I still consider this a very promising idea. It’s even more relevant 2 years later because developers are more accustomed to template languages through projects like Mustache and Handlebars.

The reverse-template idea is also cool because it could theoretically parse a large HTML/XML document without ever holding the entire document in memory. You could do it stream-style. It’s like SAX but with an API you’d actually want to use.

However, I’ve sadly come to the conclusion that I don’t have enough time to maintain this project. I’m focusing more on FullCalendar these days. I actually stopped working on this project a while ago, but I’m just now getting around to blogging about it.

Viable alternatives for parsing HTML with an easy-to-use extraction layer include soupselect and pyquery (see stackoverflow thread), but I still think there’s room in the world for a new-wave approach.
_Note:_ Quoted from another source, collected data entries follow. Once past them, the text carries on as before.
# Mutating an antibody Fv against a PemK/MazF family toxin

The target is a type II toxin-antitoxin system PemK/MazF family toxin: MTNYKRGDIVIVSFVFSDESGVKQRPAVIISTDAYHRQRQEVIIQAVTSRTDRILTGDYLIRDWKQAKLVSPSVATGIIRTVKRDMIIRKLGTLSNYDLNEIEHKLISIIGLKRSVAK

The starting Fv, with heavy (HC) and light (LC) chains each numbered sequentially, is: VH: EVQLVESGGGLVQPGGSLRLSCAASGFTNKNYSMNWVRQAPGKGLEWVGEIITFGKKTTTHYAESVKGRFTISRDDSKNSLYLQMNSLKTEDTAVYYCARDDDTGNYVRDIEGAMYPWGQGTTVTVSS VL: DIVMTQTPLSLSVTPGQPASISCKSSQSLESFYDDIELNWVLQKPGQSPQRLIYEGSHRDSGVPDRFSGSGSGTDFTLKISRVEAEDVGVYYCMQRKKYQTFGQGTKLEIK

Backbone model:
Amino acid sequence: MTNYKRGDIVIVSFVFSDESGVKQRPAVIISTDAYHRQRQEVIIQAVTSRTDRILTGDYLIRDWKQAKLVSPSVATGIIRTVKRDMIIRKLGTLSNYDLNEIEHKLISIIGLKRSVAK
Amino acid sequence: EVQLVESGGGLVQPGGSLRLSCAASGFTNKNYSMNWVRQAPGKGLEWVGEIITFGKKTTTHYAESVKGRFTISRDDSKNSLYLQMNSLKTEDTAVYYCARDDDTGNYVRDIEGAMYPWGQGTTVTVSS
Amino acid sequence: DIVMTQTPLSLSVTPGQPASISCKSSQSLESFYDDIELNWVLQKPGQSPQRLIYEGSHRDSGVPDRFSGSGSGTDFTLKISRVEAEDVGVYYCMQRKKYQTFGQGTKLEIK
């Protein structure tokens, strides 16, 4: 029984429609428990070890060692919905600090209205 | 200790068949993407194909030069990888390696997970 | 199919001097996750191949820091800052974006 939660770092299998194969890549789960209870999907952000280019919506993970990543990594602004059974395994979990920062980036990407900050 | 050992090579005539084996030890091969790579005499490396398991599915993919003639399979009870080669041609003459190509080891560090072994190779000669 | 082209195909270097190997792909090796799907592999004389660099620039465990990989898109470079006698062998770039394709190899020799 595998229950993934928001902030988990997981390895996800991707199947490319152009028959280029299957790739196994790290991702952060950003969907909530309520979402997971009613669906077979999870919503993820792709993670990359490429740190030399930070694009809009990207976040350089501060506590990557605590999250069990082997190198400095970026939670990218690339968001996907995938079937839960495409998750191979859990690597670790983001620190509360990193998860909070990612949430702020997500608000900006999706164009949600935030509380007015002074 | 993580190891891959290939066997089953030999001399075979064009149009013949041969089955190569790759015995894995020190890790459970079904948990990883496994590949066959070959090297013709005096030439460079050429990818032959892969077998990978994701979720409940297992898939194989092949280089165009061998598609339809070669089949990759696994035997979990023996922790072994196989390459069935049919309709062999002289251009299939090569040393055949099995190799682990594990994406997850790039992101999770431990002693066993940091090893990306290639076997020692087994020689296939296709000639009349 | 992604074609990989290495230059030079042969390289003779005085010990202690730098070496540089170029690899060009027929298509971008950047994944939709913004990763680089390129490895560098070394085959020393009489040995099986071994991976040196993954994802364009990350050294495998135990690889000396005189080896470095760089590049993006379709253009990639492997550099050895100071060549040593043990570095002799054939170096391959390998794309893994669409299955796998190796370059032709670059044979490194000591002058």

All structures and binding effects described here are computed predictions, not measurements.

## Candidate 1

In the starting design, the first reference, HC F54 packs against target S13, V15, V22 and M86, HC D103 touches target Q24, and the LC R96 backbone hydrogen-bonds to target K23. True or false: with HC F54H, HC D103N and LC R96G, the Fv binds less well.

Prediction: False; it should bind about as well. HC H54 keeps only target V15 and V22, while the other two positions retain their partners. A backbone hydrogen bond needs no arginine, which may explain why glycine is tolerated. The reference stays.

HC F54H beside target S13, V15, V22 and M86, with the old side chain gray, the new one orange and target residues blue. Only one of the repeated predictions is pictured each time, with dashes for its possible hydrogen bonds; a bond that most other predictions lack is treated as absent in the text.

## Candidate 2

I encourage anyone who is interested to start work on their own library. Though if I were you, I wouldn’t work on top of the Scrapemark codebase because of certain fundamental flaws. It should probably based off a real HTML parser (like Python’s htmlparser), or better yet, another SAX-style parser that robustly handles malformed HTML. Also, I’d probably give the reverse-template syntax an overhaul and introduce some more control structures.

If you have any questions about the future of Scrapemark please contact me, or better yet, leave a comment for all to see.

  • Daniel Graña

    Another remarkable way to extract structured data from HTML and more similar to scrapemark original idea is Scrapely https://github.com/scrapy/scrapely

    • training the parser with example data? that is cool.